Methods. By available biobank samples of OS tissue and normal tissue controls, we will characterize the somatic tumour and microsatellite instability profile in OS patients. Blood samples from OS will allow to study the rate of possible germline predispositions and validate the somatic findings. With this approach, we will provide a suggestion for personalized strategy for cancer prevention, diagnosis and treatment in the context of OS.
Briefly, Radium Oslo University Hospital (OUH) biobank is queried for available OS specimen archived as formalin-fixed, paraffin-embedded tissue (FFPE). Immunohistochemistry for the MMR proteins will be performed according to the local standardized protocols. The OS cases with abnormal expression will be sequenced using a panel of 94 genes and 284 single nucleotide polymorphism (SNPs) associated with a predisposition towards cancer, including exons and introns by next generation sequencing (NGS) platform, as previously described (8, 9, 10, 11). The 94-gene panel includes genes, for the most part, associated with a greater than two-fold increased risk of colorectal cancer, breast cancer, melanoma, ovarian cancer, endometrial cancer, prostate cancer, gastric cancer and pancreatic cancer.
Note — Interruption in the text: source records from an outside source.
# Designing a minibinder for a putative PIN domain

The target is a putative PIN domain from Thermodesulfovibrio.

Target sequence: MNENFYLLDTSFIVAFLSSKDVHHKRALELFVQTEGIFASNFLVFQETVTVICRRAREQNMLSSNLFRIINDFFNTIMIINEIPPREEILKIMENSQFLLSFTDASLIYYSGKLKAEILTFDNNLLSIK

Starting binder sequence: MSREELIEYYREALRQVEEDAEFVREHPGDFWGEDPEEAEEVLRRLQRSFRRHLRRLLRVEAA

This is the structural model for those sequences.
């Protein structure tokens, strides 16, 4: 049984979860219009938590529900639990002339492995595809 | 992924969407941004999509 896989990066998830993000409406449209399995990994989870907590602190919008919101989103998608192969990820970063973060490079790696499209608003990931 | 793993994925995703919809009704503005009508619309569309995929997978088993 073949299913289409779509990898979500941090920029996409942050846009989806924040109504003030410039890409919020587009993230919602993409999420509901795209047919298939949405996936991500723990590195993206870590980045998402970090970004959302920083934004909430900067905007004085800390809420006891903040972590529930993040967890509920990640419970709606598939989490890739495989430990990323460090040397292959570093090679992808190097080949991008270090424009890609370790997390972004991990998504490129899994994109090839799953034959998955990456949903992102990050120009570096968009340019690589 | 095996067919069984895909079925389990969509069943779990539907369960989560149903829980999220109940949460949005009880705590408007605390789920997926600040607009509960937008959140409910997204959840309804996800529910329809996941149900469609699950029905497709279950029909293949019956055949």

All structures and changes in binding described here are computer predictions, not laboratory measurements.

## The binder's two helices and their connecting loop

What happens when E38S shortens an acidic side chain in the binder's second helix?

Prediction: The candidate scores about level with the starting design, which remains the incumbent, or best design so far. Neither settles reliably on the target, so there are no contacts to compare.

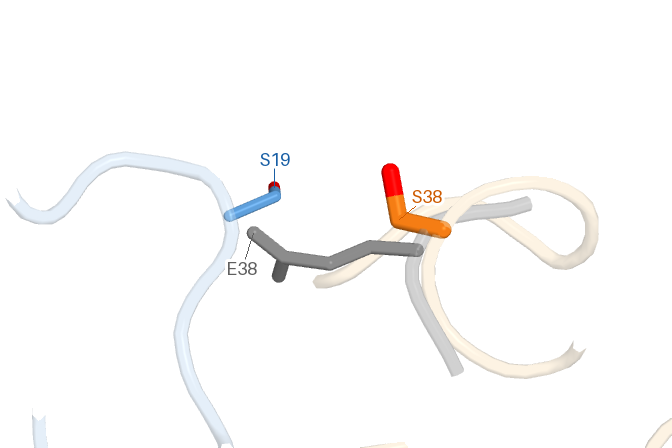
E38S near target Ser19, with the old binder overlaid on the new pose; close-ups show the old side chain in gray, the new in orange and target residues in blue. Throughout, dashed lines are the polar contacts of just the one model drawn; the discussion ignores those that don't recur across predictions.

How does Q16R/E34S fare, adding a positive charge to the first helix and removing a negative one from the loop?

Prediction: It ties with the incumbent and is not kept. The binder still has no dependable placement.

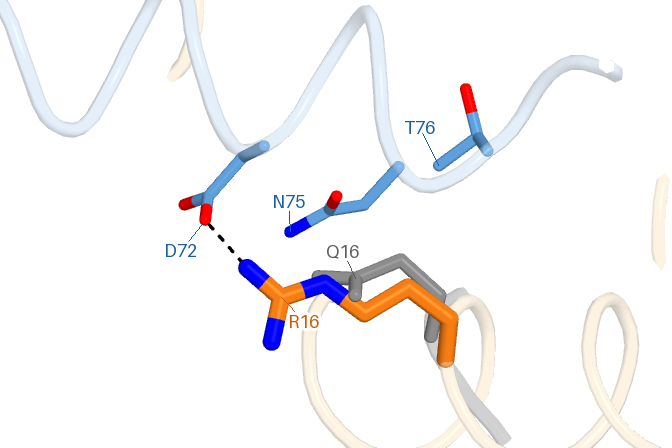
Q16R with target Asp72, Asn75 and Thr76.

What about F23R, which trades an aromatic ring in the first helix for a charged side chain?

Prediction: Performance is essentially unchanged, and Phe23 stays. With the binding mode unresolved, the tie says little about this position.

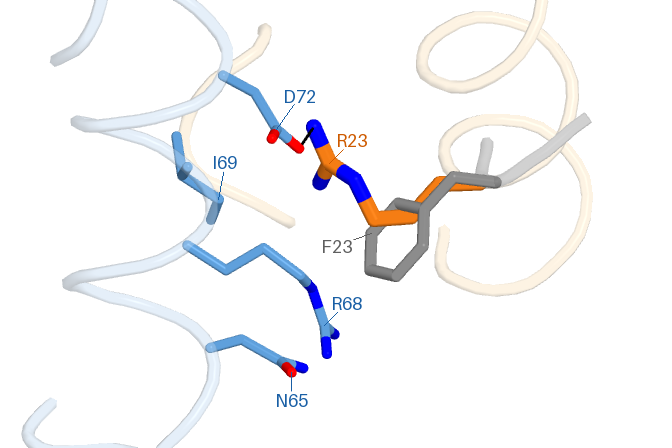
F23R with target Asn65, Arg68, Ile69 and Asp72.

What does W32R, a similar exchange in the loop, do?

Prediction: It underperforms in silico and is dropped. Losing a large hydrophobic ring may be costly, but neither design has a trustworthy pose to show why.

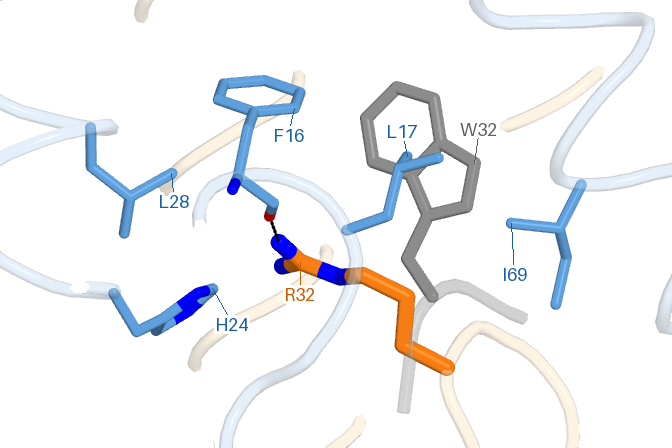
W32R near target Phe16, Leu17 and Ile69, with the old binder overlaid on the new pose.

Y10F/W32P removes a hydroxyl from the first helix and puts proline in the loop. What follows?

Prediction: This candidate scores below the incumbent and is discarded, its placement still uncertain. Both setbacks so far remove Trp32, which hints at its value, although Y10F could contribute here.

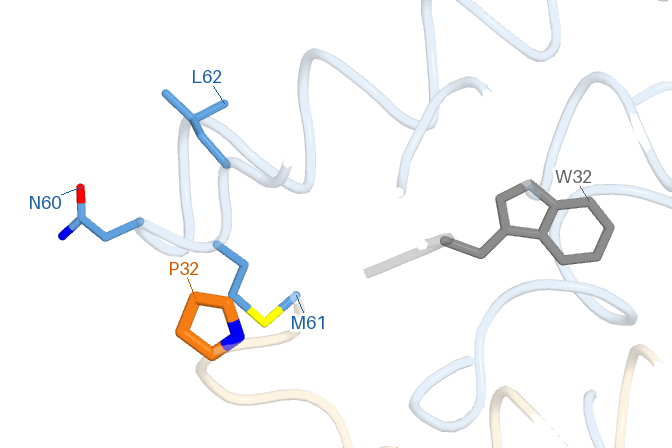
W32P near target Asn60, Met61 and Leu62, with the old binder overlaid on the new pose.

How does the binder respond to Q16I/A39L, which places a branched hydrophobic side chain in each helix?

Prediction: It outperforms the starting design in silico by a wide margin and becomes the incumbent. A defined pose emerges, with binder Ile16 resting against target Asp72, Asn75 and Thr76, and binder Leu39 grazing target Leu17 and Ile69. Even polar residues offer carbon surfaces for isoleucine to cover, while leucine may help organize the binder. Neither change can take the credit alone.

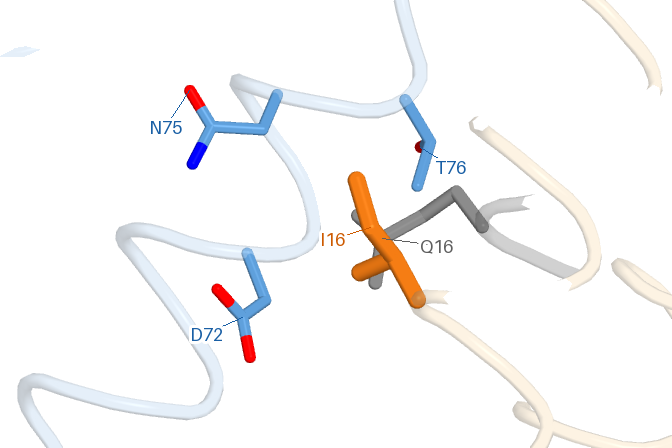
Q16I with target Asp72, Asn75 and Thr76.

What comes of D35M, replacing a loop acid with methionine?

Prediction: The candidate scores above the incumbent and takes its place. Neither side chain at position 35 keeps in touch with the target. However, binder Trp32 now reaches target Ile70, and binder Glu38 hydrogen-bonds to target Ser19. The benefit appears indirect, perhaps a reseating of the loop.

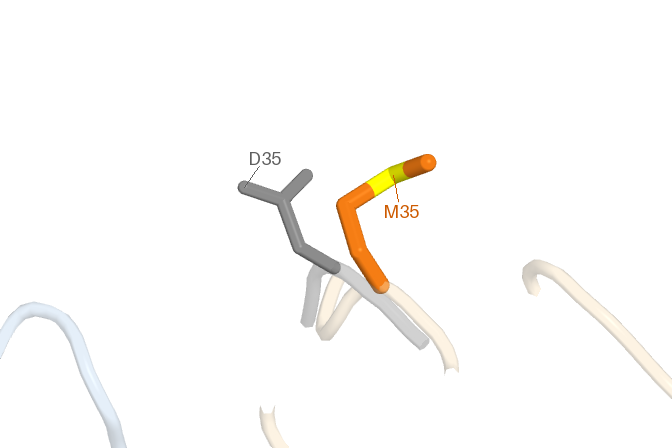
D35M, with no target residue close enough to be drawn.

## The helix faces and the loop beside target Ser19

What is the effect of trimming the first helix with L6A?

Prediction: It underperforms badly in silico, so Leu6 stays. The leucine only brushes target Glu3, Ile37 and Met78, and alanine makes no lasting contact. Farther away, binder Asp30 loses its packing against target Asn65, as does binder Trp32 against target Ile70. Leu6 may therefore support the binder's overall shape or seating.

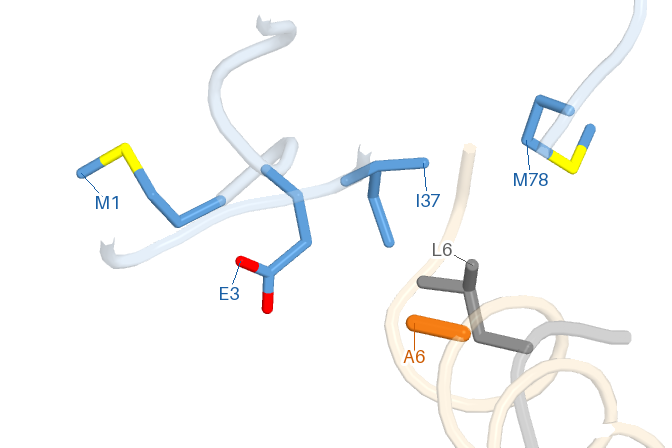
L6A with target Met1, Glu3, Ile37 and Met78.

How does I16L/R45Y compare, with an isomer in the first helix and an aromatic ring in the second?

Bioinformatics data analysis will be performed from whole genome sequencing and exome data of OS cases provided by the internal collaboration (Sarcoma group) from the Department of Tumor Biology, OUH.
Figure 1. Overall description of the aim, procedure and impact of the proposal.
Relevance and potential contribution of the project to cancer control
The identification of these individuals at risk and their families is important, because it allows to undertake personalised preventive measures. Several studies have shown that surveillance of LS families reduces the development of colorectal and decreases mortality by 50-70% compared to no surveillance. Other preventive measures are actively investigated to improve prognosis. There are no proven preventive measures to offer to OS patients, especially if their germline predisposition has not been suspected. This approach, the first one at the Norwegian level, will promote collaboration and sharing of the knowledge of OS genetic analysis across germline and somatic research collaborators.
The present project will propose a multi-tiered clinical and translational study in LS OS patients aimed at moving forward the personalization of medicine. A greater understanding of the underlying mechanisms of OS will improve its management. Finally, the current proposal is the result of a highly synergistic collaboration of Radium OUH and Institute of Cancer Research groups with a long track record and extensive experience collaborating in clinical management of LS patients, translational research, and the development of new personalized strategies to prevent cancer.